En bref : le PPPT est obligatoire depuis le 1er janvier 2025 pour les copropriétés de moins de 50 lots. Depuis 2026, il doit être transmis au notaire à chaque vente. Dans les faits, l’immense majorité des transactions passent sans PPPT, car ni les notaires ni les banques n’ont d’obligation de refus. Mais l’absence du document reste un levier de décote de 3 à 8 % à faire valoir côté acheteur.

Ce que dit la loi et ce qui se passe vraiment sur le terrain

Depuis le 1er janvier 2026, le syndic doit transmettre au notaire le plan pluriannuel de travaux voté (PPT) ou, à défaut, le projet de plan (PPPT) en cours d’élaboration. Cette pièce complète le carnet d’entretien de l’immeuble et éclaire l’acquéreur sur les dépenses à prévoir sur dix ans.

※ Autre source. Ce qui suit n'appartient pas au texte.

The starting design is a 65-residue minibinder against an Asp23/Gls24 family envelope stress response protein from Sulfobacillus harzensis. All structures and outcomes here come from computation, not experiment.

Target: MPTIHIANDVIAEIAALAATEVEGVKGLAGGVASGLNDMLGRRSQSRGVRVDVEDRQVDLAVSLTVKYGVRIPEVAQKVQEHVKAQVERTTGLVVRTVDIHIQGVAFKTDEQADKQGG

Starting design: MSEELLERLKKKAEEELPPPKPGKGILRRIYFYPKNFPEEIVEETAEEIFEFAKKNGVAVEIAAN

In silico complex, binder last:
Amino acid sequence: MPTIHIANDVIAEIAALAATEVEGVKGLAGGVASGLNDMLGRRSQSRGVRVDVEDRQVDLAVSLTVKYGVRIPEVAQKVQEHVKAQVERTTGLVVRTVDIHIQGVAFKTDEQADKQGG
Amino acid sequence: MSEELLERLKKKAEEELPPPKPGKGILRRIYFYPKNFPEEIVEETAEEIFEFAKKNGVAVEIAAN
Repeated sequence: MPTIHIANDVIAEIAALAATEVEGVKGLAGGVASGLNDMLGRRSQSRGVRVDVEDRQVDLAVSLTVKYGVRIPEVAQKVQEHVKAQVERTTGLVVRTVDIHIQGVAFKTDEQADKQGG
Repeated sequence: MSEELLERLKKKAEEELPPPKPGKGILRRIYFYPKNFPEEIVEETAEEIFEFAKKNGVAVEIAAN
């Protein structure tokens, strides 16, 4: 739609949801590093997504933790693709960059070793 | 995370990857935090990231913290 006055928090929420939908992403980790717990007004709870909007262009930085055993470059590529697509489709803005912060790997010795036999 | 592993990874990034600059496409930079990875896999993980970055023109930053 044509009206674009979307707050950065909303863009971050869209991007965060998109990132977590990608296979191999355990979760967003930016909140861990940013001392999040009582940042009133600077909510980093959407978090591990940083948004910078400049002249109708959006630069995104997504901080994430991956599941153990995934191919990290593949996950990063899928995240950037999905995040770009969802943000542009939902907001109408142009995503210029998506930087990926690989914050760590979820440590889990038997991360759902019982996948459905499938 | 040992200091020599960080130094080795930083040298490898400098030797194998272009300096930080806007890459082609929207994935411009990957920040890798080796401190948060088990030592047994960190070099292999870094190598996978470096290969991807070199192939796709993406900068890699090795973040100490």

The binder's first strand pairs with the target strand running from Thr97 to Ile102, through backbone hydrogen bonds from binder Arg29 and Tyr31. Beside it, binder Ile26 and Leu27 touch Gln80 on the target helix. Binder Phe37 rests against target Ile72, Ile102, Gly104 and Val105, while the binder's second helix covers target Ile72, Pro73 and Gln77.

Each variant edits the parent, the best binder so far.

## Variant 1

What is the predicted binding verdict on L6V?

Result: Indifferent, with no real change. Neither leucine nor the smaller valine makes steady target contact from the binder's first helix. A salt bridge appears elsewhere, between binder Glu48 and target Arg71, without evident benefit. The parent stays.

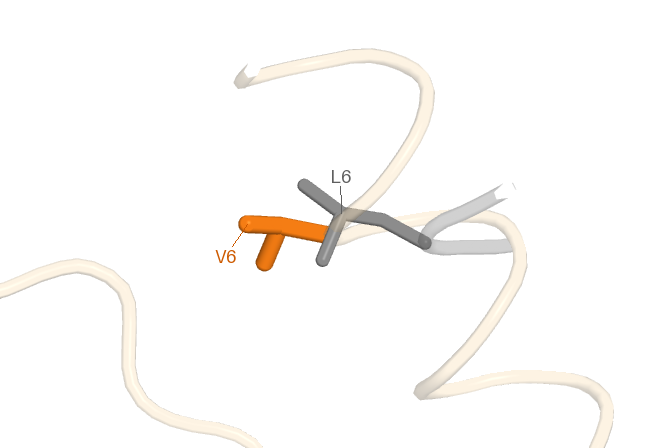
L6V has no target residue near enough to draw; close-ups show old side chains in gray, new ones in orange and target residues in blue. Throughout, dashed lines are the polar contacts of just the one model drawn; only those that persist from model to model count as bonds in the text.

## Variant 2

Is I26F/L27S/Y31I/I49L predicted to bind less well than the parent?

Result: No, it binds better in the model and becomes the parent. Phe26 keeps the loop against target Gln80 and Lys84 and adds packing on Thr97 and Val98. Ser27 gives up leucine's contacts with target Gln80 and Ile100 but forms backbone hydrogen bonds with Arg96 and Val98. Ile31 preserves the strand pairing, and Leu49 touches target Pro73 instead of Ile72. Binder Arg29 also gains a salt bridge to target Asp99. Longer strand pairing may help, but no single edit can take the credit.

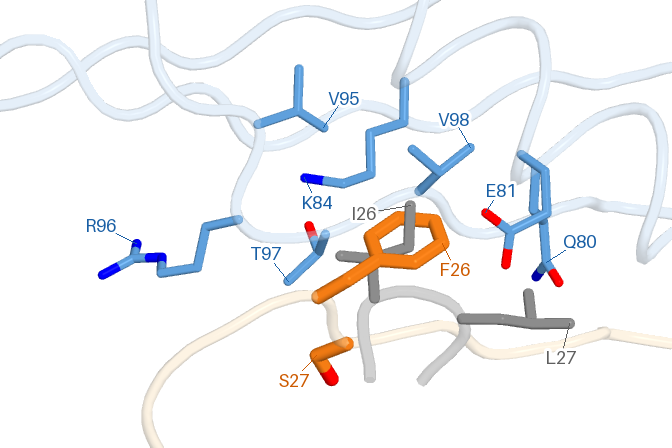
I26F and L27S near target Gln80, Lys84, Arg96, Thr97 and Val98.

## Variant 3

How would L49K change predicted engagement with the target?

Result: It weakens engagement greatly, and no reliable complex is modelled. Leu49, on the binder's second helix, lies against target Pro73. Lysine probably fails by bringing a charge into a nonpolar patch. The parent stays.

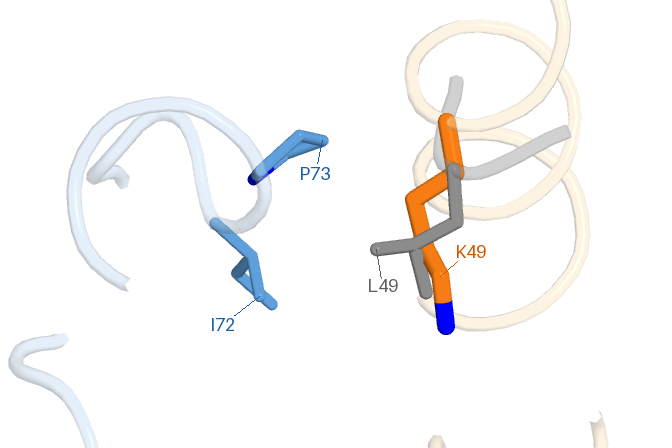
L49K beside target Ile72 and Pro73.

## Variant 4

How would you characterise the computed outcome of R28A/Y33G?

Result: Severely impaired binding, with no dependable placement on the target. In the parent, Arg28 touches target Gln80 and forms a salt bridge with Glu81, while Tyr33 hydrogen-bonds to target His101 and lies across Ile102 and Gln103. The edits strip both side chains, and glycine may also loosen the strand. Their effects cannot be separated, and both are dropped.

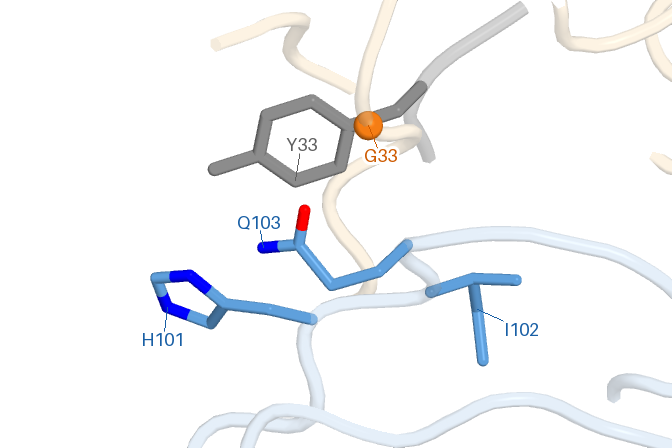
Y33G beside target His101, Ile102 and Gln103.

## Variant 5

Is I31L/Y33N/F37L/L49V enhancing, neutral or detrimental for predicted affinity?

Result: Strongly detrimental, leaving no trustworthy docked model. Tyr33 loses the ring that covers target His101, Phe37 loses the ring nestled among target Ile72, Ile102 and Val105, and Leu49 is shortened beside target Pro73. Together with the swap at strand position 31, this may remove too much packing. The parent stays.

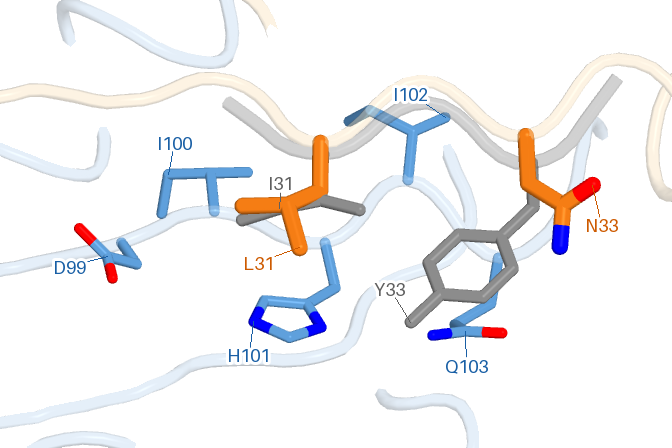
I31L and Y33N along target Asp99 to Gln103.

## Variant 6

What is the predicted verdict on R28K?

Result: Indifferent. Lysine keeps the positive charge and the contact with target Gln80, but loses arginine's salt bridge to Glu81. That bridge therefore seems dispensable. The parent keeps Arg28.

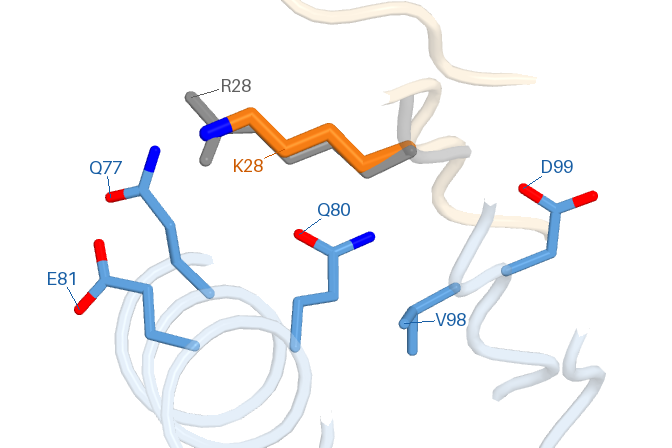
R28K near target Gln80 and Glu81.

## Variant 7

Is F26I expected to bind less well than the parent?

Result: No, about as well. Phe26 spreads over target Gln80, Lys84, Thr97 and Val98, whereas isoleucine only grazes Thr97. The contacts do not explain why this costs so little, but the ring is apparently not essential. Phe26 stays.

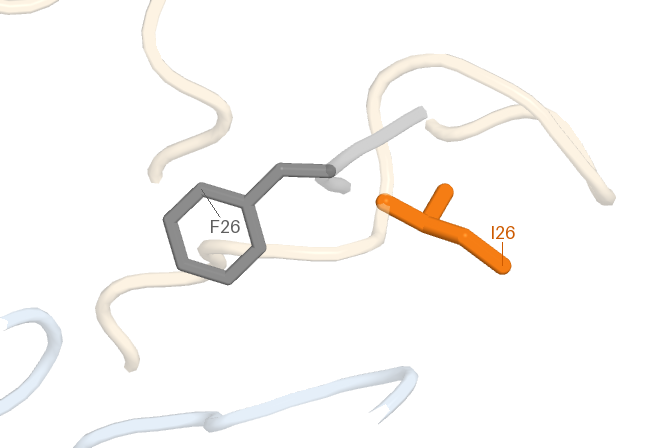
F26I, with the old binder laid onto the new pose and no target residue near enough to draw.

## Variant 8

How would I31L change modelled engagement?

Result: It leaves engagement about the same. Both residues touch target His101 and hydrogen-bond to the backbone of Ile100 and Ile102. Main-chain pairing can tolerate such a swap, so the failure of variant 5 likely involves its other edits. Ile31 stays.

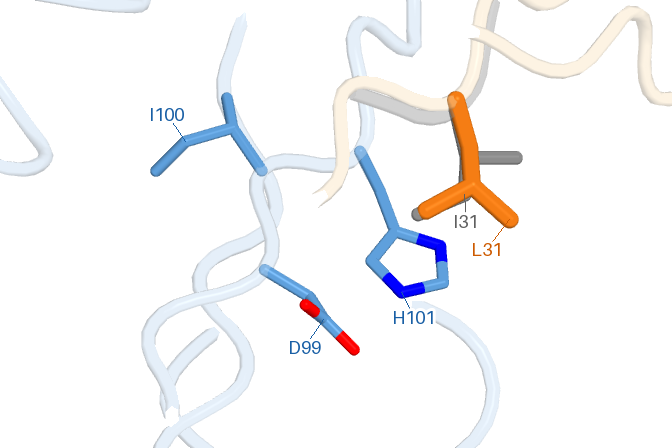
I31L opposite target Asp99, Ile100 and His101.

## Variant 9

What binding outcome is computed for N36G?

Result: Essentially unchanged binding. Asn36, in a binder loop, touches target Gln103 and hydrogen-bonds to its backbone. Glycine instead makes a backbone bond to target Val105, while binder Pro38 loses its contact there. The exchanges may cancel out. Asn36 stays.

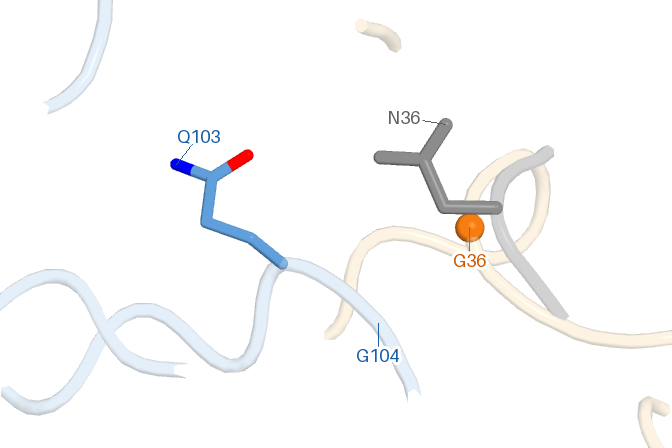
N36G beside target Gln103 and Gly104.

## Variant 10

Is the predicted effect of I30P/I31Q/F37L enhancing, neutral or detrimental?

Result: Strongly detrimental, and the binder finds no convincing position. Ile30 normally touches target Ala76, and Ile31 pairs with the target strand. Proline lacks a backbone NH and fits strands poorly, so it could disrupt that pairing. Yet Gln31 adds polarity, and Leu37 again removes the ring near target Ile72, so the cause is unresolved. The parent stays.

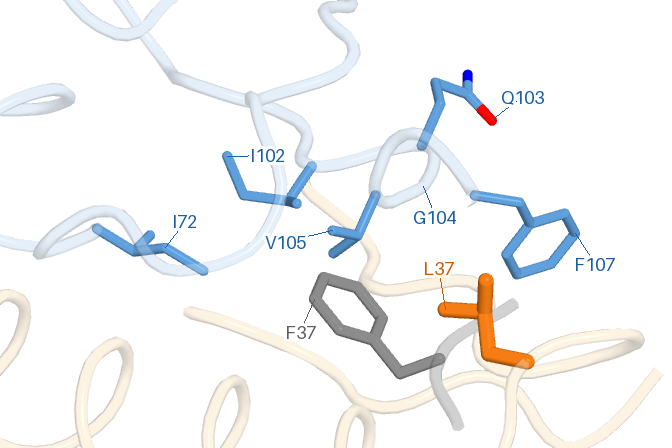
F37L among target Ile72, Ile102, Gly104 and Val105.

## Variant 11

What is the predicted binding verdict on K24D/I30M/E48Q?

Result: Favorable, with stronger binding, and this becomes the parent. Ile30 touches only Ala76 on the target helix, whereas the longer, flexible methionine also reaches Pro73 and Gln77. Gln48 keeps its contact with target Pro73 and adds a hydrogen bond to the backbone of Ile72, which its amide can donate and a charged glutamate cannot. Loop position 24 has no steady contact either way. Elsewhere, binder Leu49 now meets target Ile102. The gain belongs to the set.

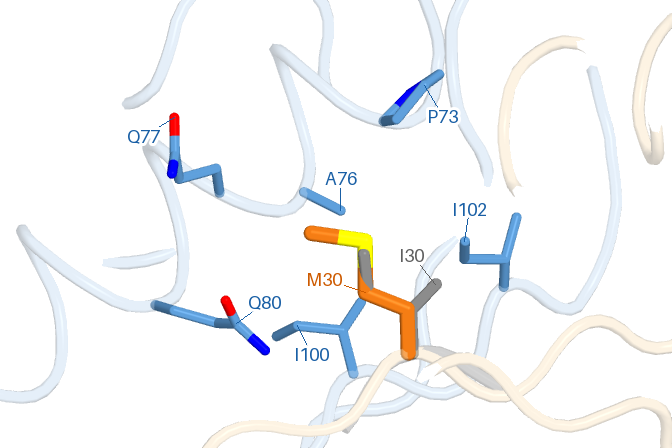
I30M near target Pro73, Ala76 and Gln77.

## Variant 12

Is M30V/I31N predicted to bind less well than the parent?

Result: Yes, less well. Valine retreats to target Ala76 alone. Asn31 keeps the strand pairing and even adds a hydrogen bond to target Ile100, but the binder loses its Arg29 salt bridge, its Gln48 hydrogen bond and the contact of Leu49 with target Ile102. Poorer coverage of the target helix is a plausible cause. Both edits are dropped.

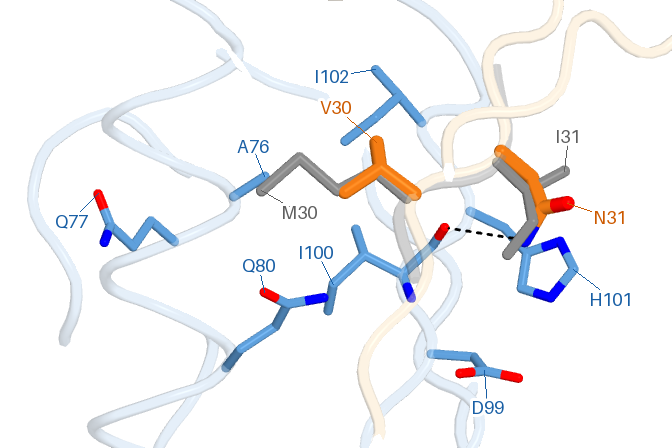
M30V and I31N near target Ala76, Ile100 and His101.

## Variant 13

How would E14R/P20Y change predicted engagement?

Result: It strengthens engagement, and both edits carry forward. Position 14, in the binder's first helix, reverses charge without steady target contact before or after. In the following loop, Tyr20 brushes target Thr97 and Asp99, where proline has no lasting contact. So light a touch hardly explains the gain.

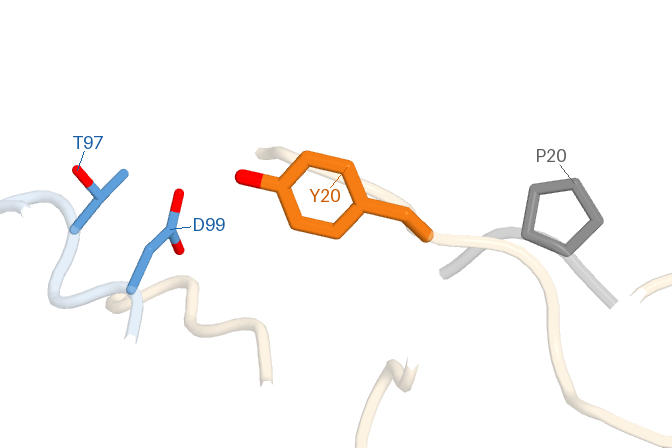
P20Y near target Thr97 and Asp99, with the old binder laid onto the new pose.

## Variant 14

Dans les faits, l’obligation n’est pas contrôlée de manière systématique. Le notaire n’est pas tenu de refuser la vente : il doit simplement mentionner l’absence du document dans le carnet d’entretien. Les banques laissent passer la plupart des dossiers, hors zones où elles conditionnent le prêt à la réalisation prochaine de travaux. Résultat : des milliers de ventes se signent chaque mois dans des copropriétés dépourvues de PPPT, y compris quand l’AG a voté contre sa réalisation.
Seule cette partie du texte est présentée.